Yesterday, on our way to school I chatted casually with Zoe’s big sister Olivia, as we sat in the car waiting at the neighborhood light. There is a school bus stop at that corner, and the car in front of us was lingering, holding up the cars behind. “Ughhh,” Olivia complained grumpily. “Why can’t the kid just jump out and go already.”
Slowly, the passenger car door opened and a teen emerged, as he warily eased out of the car, finally standing, we could see he was wearing over-sized glasses and carrying a long, white-tipped cane. Olivia looked at me, slumping in her seat, as the harsh, powerful meaning of her words sunk in.
I watched Olivia in that moment, her eyes closed as she murmured an apology to herself. I thought about the life Olivia lives as Zoe’s big sister. How she helps to care for Zoe, often getting her a cup of milk or a snack, helping Zoe walk across her bedroom or how she often brings Zoe her favorite toy or her iPad.
This big sister, who every day see’s muscle weakness, physical challenges, impaired vision ... and who lives it, too ... and for a moment in her rush to hurry, hurry, hurry forgot that sometimes things are not as they seem.

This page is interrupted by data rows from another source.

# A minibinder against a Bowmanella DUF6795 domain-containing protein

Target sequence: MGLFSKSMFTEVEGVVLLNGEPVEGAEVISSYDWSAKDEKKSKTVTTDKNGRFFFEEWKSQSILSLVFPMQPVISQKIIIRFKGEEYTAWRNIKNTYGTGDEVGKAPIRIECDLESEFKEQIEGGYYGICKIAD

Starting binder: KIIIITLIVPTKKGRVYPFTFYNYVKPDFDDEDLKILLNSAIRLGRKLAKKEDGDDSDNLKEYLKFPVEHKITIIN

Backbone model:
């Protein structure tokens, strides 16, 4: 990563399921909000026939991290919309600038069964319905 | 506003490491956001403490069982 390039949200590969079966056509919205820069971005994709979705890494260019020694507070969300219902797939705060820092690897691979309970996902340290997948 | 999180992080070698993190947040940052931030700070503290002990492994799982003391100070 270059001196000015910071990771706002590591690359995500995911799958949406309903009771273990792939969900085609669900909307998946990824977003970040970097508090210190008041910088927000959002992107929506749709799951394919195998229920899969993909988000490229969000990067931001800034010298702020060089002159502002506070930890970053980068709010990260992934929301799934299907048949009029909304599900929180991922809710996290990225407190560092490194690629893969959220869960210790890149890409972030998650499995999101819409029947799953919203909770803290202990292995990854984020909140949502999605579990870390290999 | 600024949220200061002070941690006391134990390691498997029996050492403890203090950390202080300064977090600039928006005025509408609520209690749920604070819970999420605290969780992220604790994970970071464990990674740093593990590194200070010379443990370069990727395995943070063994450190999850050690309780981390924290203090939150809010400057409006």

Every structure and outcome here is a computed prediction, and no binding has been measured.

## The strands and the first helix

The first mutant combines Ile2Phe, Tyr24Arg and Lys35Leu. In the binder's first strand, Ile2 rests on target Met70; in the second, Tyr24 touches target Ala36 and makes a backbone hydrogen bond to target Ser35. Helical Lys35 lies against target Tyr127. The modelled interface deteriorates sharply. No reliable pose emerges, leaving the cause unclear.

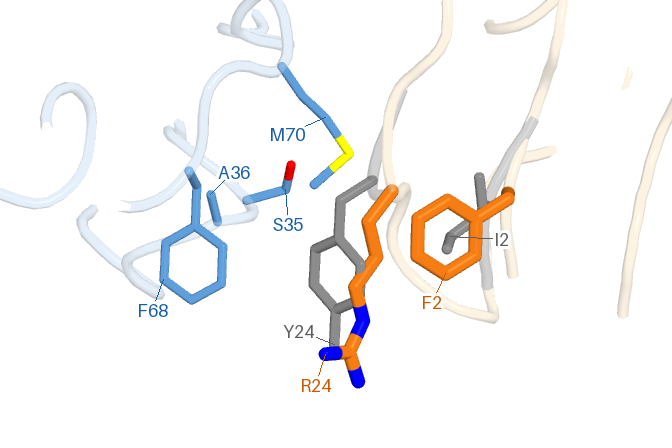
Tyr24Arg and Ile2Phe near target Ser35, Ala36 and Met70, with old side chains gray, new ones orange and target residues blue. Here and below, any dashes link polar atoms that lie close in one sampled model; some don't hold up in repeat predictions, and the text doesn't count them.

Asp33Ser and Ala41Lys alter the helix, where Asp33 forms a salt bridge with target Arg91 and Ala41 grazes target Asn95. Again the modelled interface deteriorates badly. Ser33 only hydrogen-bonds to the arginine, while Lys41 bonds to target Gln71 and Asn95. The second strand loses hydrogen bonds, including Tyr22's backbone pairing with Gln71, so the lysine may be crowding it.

I reached for Olivia’s hand, saying softly, "It has taken me over 10 years, 10 years of mothering Zoe, to open my eyes and understand there is more to every person than what we can see, to learn to slow down and be patient.”
Together, Olivia and I watched the teen slowly step up onto the last curb and walk over to a group of teens. I looked at Olivia and she looked at me, and I know we were both thinking about Zoe. She saw her sister, in that teen, in that moment. She thought about how her own words, just spoken, betrayed what she thought she already understood.
And like that young child running fast on the grass, I thought of Zoe, and how I stopped rushing that afternoon in the rain, how my hands steadied her shoulders and the way Zoe stood, splashing, up and down in the puddles and how in the end, we were wet and muddy. And I am grateful that we took the time ... because she could.
As I thought of those other mothers that would give anything, to help their child out of their wheelchair, for just a moment to splash in the rain.